Your job is to copy the lines from the material that include "blue".

# # # # #

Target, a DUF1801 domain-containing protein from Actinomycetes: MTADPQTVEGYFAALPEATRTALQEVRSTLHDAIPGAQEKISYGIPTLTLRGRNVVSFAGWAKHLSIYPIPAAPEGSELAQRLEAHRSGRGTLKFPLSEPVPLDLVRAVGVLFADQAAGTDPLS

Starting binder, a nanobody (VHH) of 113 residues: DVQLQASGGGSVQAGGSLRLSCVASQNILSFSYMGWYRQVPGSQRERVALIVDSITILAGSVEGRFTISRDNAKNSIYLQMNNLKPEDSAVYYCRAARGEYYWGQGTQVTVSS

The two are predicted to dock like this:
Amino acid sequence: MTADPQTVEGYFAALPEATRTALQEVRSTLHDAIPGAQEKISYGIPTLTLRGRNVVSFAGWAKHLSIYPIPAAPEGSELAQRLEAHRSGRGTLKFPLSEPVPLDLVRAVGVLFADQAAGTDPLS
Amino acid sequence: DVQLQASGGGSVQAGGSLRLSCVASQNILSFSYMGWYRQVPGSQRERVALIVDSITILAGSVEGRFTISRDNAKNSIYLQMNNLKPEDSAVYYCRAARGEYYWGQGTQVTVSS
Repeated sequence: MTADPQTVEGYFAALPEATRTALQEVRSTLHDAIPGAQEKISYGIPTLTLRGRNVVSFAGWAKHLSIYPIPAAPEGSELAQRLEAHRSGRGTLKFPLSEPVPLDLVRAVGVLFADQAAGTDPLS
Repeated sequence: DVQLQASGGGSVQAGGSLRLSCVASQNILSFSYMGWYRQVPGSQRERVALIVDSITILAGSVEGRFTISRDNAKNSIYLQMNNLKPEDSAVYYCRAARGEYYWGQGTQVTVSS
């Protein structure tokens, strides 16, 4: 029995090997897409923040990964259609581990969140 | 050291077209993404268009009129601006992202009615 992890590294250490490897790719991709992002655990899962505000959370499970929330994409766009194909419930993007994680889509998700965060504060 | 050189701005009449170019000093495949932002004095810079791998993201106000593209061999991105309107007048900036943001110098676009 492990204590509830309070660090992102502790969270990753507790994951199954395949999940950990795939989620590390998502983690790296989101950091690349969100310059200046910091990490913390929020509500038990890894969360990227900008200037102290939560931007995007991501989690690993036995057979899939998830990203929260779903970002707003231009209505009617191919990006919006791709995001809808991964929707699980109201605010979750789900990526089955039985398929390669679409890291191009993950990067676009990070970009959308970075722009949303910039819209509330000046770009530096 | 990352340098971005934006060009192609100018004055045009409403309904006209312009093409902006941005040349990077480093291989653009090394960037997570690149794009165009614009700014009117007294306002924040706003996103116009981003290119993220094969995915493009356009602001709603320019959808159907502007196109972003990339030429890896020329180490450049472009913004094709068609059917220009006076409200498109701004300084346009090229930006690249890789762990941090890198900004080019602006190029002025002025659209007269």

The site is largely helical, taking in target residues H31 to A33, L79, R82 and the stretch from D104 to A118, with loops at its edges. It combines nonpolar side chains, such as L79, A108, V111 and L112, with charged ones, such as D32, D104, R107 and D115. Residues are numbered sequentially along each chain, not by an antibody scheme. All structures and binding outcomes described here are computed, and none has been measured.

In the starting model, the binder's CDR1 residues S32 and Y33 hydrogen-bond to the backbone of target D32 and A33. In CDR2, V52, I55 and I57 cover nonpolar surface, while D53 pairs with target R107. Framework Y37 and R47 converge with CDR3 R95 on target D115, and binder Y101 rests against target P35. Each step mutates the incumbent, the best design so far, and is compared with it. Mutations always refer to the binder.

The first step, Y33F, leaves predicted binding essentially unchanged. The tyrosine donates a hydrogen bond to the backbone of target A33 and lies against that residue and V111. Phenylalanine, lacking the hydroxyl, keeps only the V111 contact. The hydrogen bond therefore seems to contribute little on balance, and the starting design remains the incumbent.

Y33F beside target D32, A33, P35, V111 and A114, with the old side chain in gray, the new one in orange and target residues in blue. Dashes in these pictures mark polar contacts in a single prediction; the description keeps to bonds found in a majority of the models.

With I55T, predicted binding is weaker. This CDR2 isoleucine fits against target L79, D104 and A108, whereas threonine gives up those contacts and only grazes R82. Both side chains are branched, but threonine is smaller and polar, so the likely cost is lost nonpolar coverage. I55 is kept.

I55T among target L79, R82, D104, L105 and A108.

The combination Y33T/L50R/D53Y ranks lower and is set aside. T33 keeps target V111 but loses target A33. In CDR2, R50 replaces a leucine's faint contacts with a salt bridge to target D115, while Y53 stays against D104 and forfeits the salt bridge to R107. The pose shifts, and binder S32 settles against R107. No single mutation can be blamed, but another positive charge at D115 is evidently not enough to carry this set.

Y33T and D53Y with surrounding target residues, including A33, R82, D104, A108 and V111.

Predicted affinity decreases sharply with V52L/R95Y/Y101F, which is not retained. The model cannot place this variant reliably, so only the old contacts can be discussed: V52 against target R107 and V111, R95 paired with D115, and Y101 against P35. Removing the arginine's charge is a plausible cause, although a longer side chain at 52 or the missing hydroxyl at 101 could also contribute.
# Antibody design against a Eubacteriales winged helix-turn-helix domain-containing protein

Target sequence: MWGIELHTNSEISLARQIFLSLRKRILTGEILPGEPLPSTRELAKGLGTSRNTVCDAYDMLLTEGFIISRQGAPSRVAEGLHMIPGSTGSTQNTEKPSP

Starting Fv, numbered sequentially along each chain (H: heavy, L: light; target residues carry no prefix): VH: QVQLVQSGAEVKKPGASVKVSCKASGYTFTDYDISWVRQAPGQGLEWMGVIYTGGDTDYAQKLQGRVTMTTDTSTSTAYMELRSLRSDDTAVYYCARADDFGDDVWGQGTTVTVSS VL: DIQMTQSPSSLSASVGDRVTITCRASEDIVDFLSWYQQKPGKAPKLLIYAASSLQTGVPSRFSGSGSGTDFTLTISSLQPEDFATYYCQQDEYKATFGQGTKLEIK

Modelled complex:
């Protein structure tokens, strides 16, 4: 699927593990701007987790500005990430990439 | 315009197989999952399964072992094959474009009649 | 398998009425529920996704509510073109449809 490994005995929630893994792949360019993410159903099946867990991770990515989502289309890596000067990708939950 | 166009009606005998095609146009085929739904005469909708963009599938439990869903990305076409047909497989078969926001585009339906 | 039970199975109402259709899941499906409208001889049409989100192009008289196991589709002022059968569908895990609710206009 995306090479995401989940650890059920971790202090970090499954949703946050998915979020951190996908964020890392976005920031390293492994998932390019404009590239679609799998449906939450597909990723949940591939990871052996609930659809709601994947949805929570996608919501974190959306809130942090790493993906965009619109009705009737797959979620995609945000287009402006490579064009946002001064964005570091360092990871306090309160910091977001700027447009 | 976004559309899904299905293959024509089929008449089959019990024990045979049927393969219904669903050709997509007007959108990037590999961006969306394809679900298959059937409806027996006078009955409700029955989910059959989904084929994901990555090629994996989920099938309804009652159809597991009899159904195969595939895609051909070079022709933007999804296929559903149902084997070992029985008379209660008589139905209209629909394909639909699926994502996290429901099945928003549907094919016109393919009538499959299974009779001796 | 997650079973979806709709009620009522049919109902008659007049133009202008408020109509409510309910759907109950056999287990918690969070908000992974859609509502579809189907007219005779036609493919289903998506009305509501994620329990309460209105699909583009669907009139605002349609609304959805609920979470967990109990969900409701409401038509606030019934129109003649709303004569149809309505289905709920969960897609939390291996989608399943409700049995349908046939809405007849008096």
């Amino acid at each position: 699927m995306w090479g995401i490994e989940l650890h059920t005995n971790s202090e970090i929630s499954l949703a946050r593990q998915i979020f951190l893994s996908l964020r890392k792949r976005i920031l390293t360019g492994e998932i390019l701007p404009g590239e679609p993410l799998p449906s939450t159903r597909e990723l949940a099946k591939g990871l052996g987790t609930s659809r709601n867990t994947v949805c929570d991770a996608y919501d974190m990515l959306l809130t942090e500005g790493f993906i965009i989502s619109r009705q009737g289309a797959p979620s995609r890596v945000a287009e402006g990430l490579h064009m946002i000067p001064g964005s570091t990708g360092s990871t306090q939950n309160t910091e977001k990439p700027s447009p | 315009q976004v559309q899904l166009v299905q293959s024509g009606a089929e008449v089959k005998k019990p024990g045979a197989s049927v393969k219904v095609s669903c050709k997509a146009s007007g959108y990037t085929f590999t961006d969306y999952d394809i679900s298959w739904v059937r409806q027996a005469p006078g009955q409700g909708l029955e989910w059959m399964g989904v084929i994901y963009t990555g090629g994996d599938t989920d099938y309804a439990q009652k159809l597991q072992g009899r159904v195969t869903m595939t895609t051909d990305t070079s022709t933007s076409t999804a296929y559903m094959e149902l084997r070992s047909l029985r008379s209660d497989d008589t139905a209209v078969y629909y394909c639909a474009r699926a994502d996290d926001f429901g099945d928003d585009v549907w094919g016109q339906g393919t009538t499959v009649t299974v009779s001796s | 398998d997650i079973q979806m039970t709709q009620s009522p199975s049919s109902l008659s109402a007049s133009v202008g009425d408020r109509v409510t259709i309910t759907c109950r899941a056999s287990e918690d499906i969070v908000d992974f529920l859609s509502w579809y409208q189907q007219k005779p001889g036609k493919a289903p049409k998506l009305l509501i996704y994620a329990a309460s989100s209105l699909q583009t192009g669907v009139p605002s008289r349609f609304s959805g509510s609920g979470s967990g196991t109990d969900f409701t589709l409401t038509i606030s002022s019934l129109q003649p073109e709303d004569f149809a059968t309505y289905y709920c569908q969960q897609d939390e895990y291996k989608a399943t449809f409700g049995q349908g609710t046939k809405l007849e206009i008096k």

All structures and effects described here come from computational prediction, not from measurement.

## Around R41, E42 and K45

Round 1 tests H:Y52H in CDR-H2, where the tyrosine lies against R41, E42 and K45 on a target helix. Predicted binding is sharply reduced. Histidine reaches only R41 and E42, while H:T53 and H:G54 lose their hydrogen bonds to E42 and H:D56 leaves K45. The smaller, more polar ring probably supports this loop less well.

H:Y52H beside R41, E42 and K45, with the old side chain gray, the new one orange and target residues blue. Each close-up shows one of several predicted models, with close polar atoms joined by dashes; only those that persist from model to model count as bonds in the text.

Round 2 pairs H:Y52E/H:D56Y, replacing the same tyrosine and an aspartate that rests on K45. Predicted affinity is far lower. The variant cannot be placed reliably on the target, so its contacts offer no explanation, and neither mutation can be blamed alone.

# # # # #

ANSWER BELOW:
Y33F beside target D32, A33, P35, V111 and A114, with the old side chain in gray, the new one in orange and target residues in blue. Dashes in these pictures mark polar contacts in a single prediction; the description keeps to bonds found in a majority of the models.
H:Y52H beside R41, E42 and K45, with the old side chain gray, the new one orange and target residues blue. Each close-up shows one of several predicted models, with close polar atoms joined by dashes; only those that persist from model to model count as bonds in the text.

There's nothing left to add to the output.